__Your assignment__
Could you show all lines in the entries below that contain the string "MSLEEKYEKLRKLLKEELGEEVVKEIGEDIVEKLVEKYKKLLEEEKDPDEFGEFHYDIFKIFDKYGLIERFVRLLSAFYQ"?

__The input__
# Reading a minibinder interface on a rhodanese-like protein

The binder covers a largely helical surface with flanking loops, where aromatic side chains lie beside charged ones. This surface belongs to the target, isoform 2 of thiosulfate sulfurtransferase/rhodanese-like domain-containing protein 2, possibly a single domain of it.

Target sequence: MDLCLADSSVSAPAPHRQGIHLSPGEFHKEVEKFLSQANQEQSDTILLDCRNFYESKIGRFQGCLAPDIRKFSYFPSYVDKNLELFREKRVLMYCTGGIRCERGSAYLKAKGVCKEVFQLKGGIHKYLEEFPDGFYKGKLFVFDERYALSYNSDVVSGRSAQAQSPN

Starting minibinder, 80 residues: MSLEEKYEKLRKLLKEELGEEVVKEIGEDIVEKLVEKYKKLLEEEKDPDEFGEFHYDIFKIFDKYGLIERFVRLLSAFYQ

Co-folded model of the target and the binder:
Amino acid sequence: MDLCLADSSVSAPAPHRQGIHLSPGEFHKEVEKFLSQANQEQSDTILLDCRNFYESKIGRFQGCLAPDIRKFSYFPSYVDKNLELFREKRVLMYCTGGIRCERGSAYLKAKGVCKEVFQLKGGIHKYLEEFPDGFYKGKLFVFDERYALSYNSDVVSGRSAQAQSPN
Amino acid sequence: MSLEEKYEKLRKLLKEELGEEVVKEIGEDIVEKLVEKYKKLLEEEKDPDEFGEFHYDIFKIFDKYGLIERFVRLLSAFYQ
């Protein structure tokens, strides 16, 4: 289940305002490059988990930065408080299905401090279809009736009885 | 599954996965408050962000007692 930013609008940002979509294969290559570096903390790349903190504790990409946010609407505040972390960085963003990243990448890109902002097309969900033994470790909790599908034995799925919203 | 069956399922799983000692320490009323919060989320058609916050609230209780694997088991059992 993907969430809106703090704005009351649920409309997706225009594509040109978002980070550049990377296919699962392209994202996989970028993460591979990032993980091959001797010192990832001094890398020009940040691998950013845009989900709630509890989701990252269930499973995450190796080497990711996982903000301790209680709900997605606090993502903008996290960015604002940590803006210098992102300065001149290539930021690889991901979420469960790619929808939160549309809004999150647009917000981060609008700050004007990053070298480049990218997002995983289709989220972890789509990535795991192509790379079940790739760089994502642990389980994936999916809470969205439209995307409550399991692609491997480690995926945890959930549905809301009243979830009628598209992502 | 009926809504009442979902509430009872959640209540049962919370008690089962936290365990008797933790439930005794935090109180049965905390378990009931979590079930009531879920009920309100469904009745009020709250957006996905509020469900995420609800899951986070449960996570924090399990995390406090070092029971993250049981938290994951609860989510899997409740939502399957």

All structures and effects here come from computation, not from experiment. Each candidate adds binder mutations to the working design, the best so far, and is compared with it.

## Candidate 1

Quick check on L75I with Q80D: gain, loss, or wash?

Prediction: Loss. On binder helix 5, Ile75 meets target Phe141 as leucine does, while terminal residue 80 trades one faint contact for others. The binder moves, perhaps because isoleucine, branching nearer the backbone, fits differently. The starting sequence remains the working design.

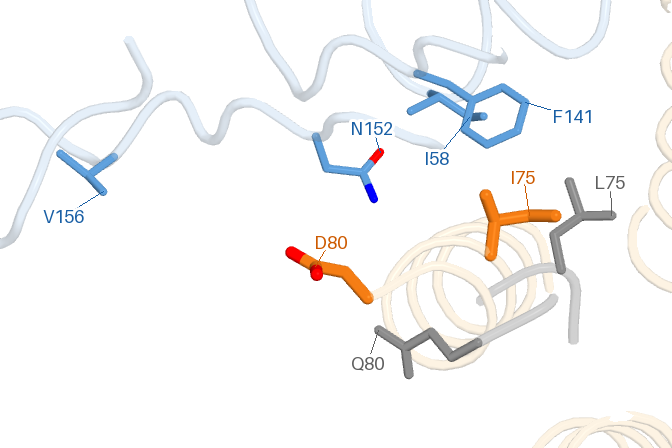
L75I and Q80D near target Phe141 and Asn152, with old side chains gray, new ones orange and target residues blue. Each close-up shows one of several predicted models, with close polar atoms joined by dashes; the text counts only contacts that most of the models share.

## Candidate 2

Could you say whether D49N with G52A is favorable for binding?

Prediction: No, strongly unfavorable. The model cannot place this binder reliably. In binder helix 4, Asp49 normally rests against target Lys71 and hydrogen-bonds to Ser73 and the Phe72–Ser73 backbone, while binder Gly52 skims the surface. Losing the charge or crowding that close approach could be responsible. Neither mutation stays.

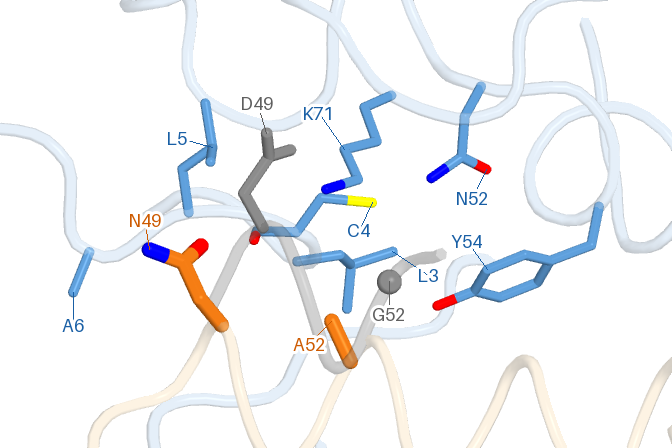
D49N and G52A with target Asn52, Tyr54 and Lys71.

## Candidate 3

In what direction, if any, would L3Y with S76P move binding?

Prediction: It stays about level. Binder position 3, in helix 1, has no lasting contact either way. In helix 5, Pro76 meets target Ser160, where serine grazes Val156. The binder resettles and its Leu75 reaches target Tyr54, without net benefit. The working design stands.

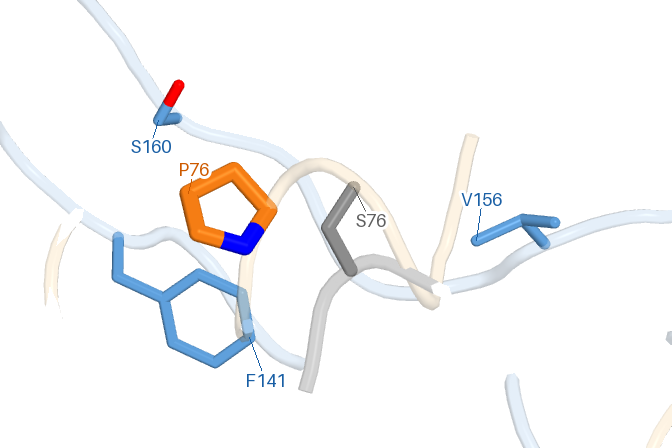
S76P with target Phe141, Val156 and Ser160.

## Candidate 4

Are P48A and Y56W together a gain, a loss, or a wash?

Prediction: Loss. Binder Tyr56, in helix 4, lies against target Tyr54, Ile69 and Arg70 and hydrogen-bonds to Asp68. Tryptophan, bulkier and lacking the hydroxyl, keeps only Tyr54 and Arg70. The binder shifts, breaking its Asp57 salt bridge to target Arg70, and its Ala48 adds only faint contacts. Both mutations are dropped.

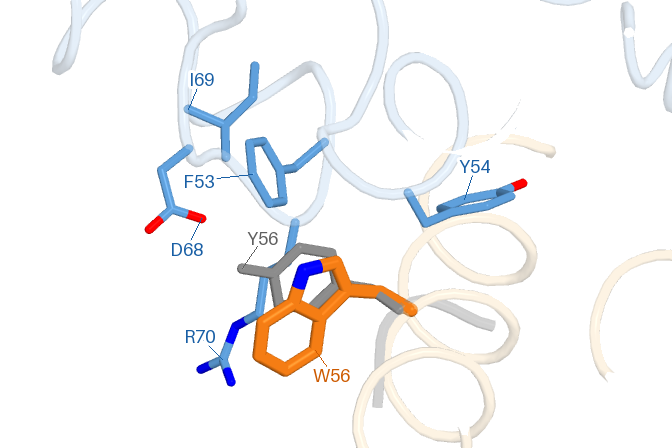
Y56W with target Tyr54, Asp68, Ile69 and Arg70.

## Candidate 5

__Solution__
Starting minibinder, 80 residues: MSLEEKYEKLRKLLKEELGEEVVKEIGEDIVEKLVEKYKKLLEEEKDPDEFGEFHYDIFKIFDKYGLIERFVRLLSAFYQ
Amino acid sequence: MSLEEKYEKLRKLLKEELGEEVVKEIGEDIVEKLVEKYKKLLEEEKDPDEFGEFHYDIFKIFDKYGLIERFVRLLSAFYQ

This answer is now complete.